> WHAT IS REQUIRED
Using the records below, filter out every line that lacks "rings" and copy the rest.

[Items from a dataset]
• • • • •
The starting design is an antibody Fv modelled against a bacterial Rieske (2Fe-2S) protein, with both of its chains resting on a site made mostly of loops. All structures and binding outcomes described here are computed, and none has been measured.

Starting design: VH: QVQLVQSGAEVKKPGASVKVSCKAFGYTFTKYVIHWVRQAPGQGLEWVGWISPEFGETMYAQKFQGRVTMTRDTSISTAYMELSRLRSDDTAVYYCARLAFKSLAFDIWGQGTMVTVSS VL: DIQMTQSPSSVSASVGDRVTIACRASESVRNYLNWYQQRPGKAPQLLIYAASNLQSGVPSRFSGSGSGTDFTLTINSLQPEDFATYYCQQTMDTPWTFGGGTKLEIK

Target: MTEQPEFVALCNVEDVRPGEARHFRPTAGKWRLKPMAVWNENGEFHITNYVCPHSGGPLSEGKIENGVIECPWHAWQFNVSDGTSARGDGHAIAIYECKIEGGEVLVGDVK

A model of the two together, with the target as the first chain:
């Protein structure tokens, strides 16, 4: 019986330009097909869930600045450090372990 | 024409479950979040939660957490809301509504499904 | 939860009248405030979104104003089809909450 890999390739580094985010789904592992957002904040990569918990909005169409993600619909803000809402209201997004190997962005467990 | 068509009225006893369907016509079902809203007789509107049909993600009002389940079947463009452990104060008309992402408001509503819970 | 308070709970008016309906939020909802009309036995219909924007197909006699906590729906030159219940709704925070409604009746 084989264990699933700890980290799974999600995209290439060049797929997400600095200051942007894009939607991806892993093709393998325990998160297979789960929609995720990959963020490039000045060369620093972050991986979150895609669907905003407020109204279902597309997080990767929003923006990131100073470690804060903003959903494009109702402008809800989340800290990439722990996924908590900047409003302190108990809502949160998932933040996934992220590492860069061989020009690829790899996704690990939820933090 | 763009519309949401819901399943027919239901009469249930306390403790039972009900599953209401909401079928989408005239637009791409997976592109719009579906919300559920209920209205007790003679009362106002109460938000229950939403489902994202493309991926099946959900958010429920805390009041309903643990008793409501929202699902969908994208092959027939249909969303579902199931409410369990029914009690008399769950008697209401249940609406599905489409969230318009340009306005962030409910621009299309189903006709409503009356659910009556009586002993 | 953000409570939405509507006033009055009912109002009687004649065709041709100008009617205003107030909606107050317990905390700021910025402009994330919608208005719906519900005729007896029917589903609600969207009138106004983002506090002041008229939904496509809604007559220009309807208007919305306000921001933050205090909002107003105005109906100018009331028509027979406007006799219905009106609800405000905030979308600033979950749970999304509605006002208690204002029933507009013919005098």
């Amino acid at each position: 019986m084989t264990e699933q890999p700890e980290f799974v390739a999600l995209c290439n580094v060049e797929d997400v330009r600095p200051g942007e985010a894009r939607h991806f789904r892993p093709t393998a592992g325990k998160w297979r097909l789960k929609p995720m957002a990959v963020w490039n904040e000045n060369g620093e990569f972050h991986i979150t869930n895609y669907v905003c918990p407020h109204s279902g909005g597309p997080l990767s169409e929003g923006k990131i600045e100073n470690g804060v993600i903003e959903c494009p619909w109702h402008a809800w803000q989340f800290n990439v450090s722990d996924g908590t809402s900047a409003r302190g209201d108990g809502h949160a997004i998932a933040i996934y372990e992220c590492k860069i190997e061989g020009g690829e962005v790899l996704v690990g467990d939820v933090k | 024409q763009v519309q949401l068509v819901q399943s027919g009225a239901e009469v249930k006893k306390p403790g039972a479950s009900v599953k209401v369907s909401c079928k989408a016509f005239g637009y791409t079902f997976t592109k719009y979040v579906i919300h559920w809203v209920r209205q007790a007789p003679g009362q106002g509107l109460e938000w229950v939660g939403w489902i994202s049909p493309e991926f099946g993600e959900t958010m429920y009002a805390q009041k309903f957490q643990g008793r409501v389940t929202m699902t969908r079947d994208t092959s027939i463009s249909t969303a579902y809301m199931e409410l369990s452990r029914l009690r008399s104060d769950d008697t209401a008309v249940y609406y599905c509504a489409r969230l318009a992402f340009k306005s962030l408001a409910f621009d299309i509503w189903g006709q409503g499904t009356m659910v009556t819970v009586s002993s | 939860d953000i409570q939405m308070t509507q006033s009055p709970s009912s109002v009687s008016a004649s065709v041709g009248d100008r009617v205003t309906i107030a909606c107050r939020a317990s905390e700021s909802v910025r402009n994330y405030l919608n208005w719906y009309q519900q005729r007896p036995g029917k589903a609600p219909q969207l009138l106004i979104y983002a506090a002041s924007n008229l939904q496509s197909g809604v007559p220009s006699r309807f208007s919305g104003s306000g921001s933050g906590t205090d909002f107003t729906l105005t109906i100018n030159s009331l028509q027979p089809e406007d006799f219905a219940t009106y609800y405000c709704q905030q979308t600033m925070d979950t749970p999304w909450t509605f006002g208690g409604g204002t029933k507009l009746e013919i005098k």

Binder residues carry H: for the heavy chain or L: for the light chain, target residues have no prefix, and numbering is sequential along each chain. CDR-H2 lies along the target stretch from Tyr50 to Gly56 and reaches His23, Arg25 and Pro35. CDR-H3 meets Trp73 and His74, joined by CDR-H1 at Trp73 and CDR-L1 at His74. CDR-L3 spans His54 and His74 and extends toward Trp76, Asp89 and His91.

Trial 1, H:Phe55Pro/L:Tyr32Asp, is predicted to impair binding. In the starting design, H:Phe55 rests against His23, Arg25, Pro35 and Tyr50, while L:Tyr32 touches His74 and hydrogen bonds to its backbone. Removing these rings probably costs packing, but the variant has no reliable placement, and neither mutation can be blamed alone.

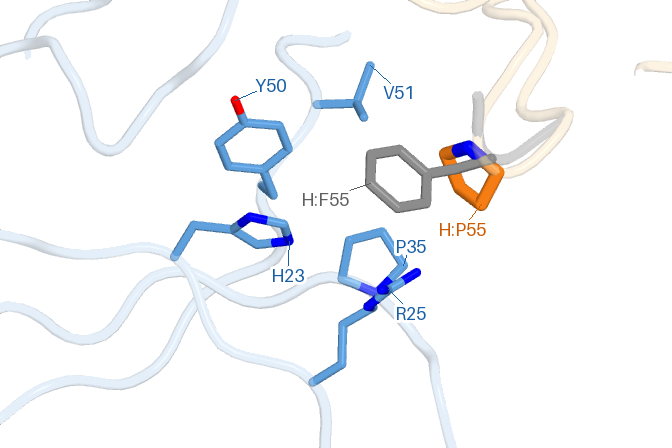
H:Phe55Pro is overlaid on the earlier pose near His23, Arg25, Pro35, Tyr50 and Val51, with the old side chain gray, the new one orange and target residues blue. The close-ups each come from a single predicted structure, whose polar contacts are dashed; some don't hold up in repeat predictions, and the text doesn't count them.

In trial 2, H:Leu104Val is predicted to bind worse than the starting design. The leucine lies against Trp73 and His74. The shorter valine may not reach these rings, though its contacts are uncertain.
• • • • •
> ANSWER
Trial 1, H:Phe55Pro/L:Tyr32Asp, is predicted to impair binding. In the starting design, H:Phe55 rests against His23, Arg25, Pro35 and Tyr50, while L:Tyr32 touches His74 and hydrogen bonds to its backbone. Removing these rings probably costs packing, but the variant has no reliable placement, and neither mutation can be blamed alone.
In trial 2, H:Leu104Val is predicted to bind worse than the starting design. The leucine lies against Trp73 and His74. The shorter valine may not reach these rings, though its contacts are uncertain.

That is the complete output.